Friday, September 7, 2012

Are they better off?

So this election season is an interesting one. The two choices are very stark. There is a deeper contrast than there has been for some time. Someone looking at this election would have her pick of issues to address. Today, I want to address one that Romney has been pushing, a question that Obama has a hard time answering... but I want to address it from a different perspective than I have heard anybody address thus far.

Are you better off than you were four years ago?

See, Obama has been going about apologizing and being generally deferrent in his foreign policy. This hasn't worked very well, mostly because the people who hate us are going to hate us regardless, the people who love us don't want us to be weaker, and the few European heads of state who really hated the way Bush did things were replaced in their next election with leaders willing to be a little more kind. But that's really beside my point, so let's move along.

Democrats teach that no man may become rich without stealing his wealth from someone else. Their wealth redistribution policies are based on "fairness". When Republicans say "fairness", what they mean is that it is fair for you to be able to profit from your labor. Democrats mean that it is fair for the people who were disenfranchised by your wealth creation practices to gain from your profit. Thus far, we have mostly seen Democrats apply this on a national level... when they decry the horrible lives of the poor, they mean the American poor, the ones among whom 80% have air conditioning and nearly two-thirds have cable or satellite television. They are not talking about people who live in huts and subsist on a couple of dollars per month.

Obama, on the other hand, has been applying the concept a little more globally. America needs to be taken down a peg. Why? Because we are so rich, that makes us the reason why these other nations are poor. Because one of Mitt Romney's children is attending private school, a Sudanese child goes hungry tonight. We need to give back, he says, on a global level. We have a responsibility, not a Christian responsibility to be charitable to those in need as fellow creatures favored by God, but a guilt responsibility because we 'got rich from their poverty'. Let's set aside the obvious problems with that for a moment and move on.

So America has more people in poverty than ever before. The economy is running at a very low ebb and we are told it is the "new normal". Our debt has been downgraded. Romney and the other Republicans are running on this, asking you if you are better off, and saying that America is a great nation that deserves to be great. Obama is the abusive parent who says that you don't deserve what you have... Romney is the one trying to restore your self esteem and assuring you that you are not somehow sub-par simply for having what you own. This is all well and good, of course, but it is all on an American perspective. So let's look at this from a global perspective.

Is the world better off than it was before due to America's debasement?

We have lost wealth... the average family has lost 40% of its wealth in the recession. Who has gained it? Are Kenyans living any better than they were before? Are Sudanese widows and orphans suffering less for our efforts? Is America giving any more money than before to educate poor children in Africa, or to feed them? Obama told the Egyptian president to step down. (Kind of arrogant for a nation that's supposed to be wallowing in self-debasement.) Do Egyptian women have more power than before?
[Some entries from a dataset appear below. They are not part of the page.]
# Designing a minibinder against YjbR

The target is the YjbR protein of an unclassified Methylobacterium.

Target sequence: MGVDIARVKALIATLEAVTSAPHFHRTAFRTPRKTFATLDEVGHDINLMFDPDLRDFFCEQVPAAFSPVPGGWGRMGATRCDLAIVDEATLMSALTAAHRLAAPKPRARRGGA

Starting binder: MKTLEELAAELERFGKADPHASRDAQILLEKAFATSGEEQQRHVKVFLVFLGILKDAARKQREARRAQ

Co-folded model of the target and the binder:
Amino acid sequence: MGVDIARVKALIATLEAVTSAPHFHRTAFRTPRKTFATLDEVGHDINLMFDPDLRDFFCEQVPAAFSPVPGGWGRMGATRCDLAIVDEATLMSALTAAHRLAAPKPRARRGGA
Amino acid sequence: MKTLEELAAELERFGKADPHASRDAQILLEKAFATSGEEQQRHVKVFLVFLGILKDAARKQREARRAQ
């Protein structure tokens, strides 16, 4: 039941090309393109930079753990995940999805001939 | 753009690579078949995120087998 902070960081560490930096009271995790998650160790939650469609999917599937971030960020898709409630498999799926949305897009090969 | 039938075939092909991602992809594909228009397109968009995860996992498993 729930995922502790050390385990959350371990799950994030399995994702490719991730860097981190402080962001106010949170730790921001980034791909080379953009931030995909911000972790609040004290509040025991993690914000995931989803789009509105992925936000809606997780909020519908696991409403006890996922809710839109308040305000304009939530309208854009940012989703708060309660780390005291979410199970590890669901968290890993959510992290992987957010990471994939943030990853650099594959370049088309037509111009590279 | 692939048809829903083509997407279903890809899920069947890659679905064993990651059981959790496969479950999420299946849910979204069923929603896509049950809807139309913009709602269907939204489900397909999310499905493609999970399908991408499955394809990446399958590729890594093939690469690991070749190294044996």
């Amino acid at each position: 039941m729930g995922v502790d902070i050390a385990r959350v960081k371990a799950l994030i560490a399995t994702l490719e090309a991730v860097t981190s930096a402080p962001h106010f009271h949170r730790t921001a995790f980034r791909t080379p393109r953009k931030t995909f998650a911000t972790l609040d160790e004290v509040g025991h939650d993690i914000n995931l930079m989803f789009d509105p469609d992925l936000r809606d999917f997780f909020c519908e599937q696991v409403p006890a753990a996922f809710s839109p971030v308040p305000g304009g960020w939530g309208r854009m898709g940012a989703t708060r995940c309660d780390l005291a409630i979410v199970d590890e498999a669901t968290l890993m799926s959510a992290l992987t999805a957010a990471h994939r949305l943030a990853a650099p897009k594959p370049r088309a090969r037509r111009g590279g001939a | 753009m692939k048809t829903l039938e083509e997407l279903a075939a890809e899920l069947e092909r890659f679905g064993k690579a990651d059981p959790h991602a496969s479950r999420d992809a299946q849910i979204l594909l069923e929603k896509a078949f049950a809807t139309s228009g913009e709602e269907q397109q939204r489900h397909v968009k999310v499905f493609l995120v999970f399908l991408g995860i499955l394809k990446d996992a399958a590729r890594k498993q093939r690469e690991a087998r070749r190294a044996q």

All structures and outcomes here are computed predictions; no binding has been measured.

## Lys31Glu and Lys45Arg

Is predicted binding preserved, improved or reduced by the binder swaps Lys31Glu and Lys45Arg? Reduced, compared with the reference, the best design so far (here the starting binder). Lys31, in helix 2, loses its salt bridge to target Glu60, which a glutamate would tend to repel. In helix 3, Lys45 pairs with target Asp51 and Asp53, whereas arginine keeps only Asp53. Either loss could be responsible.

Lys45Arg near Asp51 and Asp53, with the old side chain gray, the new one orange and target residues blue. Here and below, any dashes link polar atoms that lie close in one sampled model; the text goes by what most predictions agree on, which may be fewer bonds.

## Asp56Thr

More rights? Under Bush, Afghani women and girls could seek jobs and be educated. Are they as likely to be allowed those rights now?
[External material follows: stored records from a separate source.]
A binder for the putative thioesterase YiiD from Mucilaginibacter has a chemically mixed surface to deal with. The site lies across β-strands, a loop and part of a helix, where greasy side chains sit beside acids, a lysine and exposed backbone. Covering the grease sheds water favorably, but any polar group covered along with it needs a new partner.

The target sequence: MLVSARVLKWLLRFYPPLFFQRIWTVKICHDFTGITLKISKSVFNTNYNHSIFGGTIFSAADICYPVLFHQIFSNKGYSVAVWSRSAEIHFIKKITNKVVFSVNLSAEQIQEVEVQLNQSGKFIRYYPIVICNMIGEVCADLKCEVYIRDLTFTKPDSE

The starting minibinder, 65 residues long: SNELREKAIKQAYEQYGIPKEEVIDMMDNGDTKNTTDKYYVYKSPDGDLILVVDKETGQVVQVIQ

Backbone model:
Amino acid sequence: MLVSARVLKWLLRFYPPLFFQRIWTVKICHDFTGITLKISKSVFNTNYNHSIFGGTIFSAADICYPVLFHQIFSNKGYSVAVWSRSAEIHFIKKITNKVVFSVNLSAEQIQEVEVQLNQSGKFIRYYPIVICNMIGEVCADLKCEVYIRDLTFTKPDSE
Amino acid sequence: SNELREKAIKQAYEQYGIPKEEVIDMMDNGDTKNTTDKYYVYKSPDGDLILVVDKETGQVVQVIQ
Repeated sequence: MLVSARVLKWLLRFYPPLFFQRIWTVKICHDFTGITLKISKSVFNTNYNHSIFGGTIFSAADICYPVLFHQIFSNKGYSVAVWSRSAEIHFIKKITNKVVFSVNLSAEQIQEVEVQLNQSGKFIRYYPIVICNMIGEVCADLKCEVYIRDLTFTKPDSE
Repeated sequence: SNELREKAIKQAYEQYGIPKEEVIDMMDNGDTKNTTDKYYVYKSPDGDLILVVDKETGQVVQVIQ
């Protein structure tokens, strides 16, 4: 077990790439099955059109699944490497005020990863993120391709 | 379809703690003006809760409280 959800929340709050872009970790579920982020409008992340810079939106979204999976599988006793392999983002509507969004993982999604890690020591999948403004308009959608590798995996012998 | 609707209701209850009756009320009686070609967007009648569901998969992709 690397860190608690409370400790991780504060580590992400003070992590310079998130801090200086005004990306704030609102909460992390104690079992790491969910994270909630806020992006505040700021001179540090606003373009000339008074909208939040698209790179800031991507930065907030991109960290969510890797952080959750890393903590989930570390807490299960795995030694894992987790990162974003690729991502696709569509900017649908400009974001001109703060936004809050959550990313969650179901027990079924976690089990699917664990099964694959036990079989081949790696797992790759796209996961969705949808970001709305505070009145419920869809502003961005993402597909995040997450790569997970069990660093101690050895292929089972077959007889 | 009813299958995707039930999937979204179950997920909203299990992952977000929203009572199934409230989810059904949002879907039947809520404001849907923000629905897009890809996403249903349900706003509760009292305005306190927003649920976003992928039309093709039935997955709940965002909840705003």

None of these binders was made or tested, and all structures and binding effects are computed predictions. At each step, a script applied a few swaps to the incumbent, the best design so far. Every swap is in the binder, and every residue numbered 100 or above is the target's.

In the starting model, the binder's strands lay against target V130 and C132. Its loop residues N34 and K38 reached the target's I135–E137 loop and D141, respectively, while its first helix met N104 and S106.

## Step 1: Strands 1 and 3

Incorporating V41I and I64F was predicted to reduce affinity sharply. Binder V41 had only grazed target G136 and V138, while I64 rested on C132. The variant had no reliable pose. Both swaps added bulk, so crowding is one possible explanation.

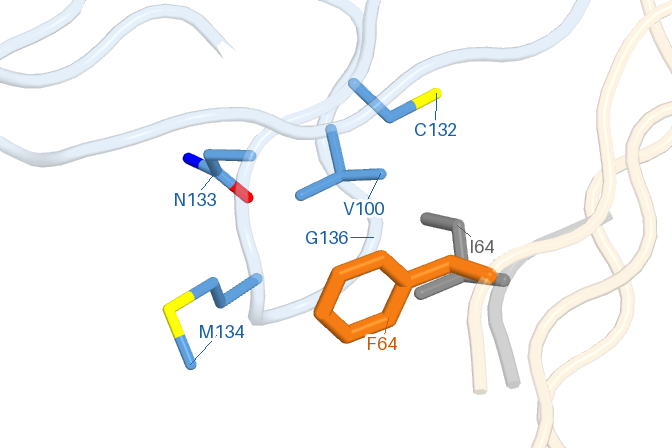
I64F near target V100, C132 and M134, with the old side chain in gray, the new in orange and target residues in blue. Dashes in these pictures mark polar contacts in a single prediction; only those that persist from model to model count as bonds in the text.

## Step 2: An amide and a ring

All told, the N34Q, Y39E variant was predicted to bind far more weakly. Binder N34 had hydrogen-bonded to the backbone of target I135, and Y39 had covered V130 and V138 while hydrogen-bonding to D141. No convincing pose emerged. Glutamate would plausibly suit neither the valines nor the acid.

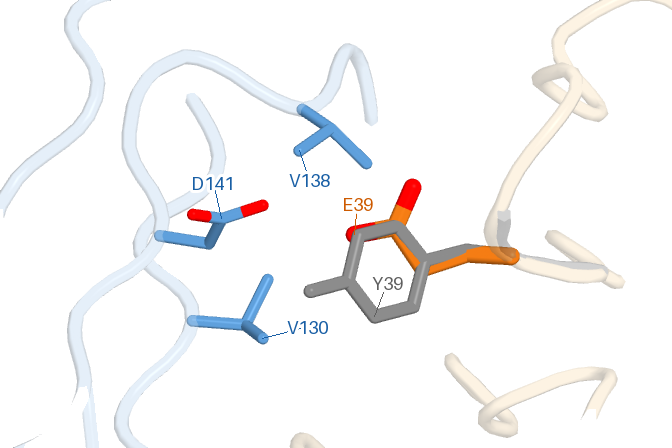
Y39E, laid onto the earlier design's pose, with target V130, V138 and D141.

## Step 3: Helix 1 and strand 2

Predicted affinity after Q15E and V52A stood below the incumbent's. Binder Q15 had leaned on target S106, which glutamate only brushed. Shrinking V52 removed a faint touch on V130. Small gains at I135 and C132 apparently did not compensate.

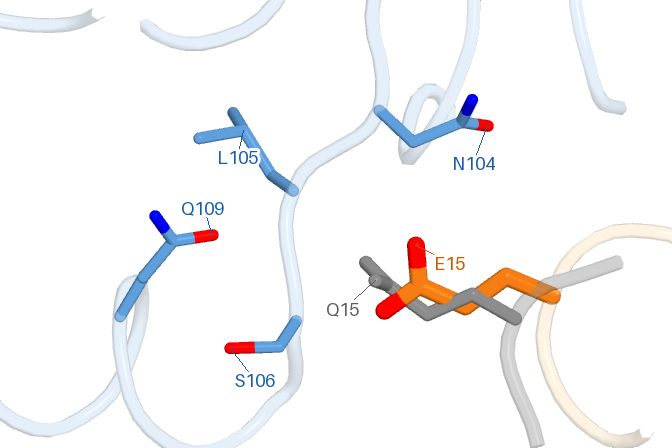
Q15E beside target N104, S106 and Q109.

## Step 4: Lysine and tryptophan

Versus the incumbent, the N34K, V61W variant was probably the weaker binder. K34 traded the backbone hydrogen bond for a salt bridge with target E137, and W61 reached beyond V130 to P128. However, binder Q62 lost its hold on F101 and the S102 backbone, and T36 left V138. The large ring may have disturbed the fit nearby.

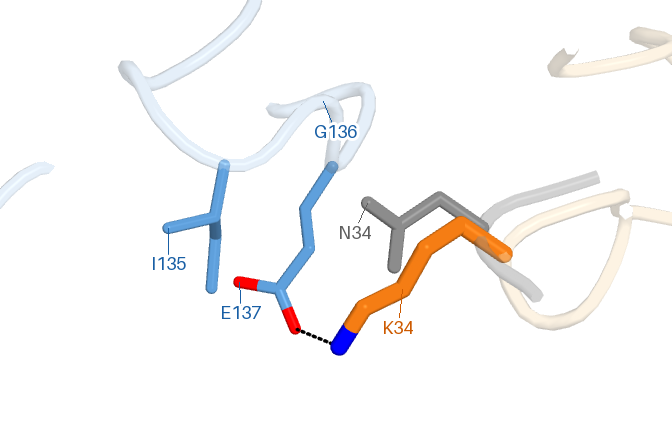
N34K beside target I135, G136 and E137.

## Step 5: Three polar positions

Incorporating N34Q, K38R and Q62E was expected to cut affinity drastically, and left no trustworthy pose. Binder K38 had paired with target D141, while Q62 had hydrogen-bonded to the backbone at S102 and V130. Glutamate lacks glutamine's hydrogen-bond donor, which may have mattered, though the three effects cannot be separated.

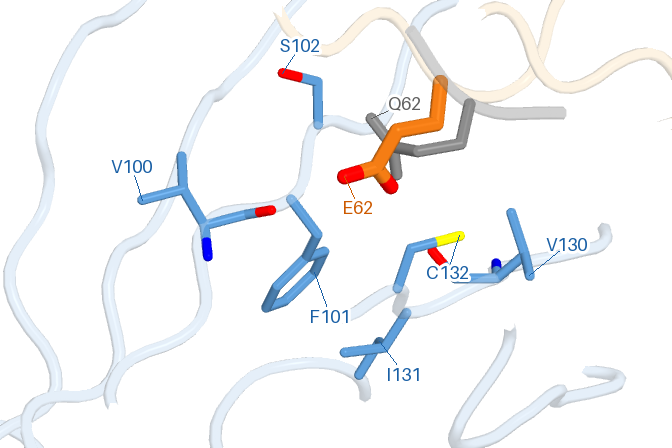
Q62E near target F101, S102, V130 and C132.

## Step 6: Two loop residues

Is anybody in the world better off for our loss of wealth? European countries have floundered, partly under their own weight, but partly due to the depth and length of our recession. China has managed a short-term surge by buying our debt, but as our dollar devalues, their position degrades as well. American manufacturing jobs pay better in much of China than their own jobs. When Americans have less money, they buy less, they call for less manufacturing... And have we been giving any more money to their poor than before, as a result? Have we been doing more for Indian dalits? Are we saving any Chinese rural women from having their unborn babies killed against their will? Have we been helping anybody with our loss?

Obama and Romney will ask us whether it is worth losing our wealth and prestige in order to aid foreigners. I hope Romney will have the insight to point out that it is our strength that not only we, but others in the world should want to see, because we benefit other nations the most when we have something to offer.

And just as our poor are not richer for the wealth loss of our rich, the world is not better for the wealth loss in America.

1 comment:

  1. This question is made all the more interesting as the fact of the Federal Reserve's presents of 16 Trillion Dollars to various corporations and banking institutions in the US and UK and Europe comes out. By 'creating' trillions of dollars and handing them out as 0% "we don't really expect anyone to pay them back" 'loans,' the FED is inflating the dollar about 6 times faster than Obama and Bush did. Same questions apply: are the poor of the world doing any better for the 16 trillion dollar flush than they were before it happened?
    This is another thing Romney should be addressing.